Belfast Telegraph

Saturday 23 August 2014

Quinn fears returning to prison

Former billionaire Sean Quinn fears returning to prison

Bankrupt former tycoon Sean Quinn, who has been released from prison, has expressed fears of being sent back to jail.

The one-time billionaire walked free from the training unit in Mountjoy prison shortly after 9am on Thursday to return to his family home in Ballyconnell, Co Cavan, after serving a nine-week sentence for contempt of court.
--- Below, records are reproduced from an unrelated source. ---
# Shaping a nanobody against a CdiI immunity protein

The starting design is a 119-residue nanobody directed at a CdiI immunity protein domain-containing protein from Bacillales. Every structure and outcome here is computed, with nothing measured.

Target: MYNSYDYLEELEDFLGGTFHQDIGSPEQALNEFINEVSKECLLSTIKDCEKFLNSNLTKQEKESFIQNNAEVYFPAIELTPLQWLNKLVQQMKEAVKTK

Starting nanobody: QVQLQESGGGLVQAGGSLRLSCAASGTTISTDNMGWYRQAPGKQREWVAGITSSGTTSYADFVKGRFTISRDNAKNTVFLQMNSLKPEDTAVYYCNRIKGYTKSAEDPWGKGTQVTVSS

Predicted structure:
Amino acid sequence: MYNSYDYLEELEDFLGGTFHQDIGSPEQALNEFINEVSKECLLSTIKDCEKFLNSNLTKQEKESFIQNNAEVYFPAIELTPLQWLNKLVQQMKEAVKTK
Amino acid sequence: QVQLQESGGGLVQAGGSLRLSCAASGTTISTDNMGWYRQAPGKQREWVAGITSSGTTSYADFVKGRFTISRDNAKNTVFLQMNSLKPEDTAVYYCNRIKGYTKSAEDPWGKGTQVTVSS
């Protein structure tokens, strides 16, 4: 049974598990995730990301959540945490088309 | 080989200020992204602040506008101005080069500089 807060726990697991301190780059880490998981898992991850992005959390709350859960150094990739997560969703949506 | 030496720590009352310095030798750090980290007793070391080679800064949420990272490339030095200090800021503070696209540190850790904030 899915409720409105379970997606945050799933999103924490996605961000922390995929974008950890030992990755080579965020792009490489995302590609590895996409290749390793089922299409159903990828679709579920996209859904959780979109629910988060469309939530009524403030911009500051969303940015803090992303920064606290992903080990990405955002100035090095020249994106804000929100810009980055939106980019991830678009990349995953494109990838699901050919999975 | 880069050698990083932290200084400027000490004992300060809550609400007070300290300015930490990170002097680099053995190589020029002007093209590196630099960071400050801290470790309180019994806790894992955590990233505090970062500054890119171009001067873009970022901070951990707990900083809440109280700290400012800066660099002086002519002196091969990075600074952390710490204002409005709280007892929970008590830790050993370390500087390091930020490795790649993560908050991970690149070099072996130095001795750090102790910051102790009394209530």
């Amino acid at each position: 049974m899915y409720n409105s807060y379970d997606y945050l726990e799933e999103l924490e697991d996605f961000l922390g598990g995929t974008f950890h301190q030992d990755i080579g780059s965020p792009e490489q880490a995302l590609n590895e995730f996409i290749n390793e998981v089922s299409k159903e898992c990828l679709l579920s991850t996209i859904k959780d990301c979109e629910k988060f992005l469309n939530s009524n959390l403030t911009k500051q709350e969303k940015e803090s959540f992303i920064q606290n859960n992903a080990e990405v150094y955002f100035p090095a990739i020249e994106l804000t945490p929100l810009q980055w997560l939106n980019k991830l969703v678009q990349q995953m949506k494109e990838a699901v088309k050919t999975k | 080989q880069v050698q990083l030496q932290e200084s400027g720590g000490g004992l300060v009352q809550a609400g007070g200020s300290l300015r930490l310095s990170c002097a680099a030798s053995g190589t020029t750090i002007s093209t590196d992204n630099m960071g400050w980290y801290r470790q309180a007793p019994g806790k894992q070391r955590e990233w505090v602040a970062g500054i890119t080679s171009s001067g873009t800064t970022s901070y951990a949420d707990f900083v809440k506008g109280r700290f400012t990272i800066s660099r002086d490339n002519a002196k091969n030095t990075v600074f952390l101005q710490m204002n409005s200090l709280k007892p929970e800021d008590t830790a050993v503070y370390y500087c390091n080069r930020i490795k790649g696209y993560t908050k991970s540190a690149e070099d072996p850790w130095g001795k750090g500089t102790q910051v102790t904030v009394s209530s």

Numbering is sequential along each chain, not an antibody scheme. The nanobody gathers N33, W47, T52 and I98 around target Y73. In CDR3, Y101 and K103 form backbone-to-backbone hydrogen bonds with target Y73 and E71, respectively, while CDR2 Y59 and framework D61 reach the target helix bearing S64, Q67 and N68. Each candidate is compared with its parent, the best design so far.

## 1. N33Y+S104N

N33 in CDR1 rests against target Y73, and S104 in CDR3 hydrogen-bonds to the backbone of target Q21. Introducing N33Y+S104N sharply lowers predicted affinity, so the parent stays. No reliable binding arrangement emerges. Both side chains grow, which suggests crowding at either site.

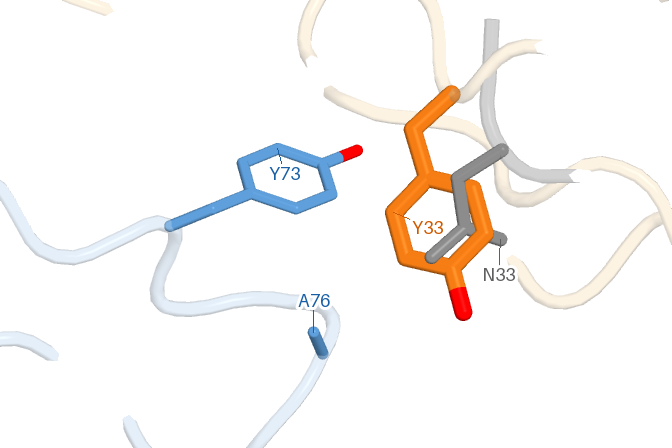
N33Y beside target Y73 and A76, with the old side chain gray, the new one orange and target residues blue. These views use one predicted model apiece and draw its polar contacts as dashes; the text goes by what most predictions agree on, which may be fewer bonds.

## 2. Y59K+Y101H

In November, the 66-year-old was jailed for not purging his contempt in the High Court for his role in an asset-stripping plot. Quinn is currently embroiled in a bitter legal wrangle with the former Anglo Irish Bank - now rebranded and nationalised as the Irish Bank Resolution Corporation (IBRC).

The bank is pursuing the family for debts wracked up through a 2.8 billion euro failed share deal.
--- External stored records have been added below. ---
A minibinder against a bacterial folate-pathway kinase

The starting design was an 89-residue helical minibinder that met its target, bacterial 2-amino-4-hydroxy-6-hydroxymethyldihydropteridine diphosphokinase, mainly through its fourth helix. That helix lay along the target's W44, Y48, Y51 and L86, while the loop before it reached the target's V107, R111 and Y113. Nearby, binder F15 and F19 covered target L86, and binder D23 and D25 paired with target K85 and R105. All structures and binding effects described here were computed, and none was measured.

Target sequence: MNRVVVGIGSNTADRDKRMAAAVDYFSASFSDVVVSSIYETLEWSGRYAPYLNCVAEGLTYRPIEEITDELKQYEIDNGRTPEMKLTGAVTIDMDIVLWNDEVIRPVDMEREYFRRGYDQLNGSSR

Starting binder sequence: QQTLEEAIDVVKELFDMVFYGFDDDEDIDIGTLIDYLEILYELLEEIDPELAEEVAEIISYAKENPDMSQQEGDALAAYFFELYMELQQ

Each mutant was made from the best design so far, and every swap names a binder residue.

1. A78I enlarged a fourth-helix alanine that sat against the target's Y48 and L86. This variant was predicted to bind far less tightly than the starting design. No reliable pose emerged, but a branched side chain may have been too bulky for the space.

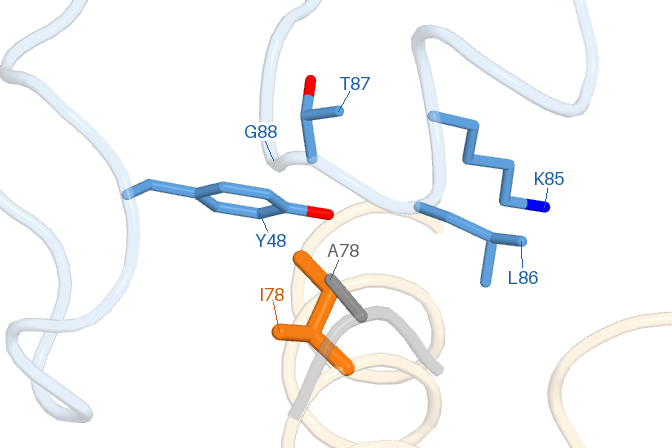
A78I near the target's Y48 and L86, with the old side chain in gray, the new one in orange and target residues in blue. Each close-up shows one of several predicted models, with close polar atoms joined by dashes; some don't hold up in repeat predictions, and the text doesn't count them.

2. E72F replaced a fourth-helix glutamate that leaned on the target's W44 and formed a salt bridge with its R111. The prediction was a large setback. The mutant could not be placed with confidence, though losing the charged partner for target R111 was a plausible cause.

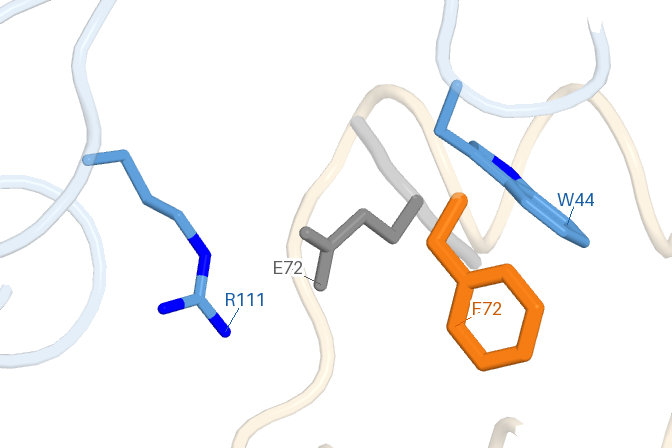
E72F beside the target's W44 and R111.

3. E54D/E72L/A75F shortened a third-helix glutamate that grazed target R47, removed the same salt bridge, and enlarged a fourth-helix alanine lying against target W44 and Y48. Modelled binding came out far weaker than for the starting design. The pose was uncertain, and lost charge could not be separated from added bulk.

Last year, High Court judge Elizabeth Dunne ruled Quinn, his son Sean junior and his nephew Peter Darragh Quinn had attempted to put a multimillion-euro asset portfolio beyond the reach of the IBRC.

After his release, Quinn said a return to jail was possible if the "charade" being pursued against his family in the courts continued. "Can we go back to jail? Yes we can," he said.

Ireland's one time richest man said the hardest thing about prison was the amount of time he was locked in his cell. "I found it tough but when you come to 66 years of age I suppose you have been through many a thing over that period - I could fit into most environments and I fitted in," he told BBC Northern Ireland.

He added: "Of course when you find a door slamming at 9 o'clock at night, and you close for the night, it's not nice and it's not something I'm used to and it's not something I felt I deserved, but that's the world we're working in."

The former billionaire said his experience in Mountjoy made him feel lucky for the family and friends he has at home. "I wouldn't call it frightening but it would certainly make you think," he said.

Quinn added he received a positive reaction from fellow prisoners. "One hundred per cent of them felt I shouldn't be there, I certainly felt I shouldn't be there, after creating 7,000 jobs, after never in my life did I owe anyone a penny, never in my life did I steal a penny that didn't belong to me, I felt it was just wrong."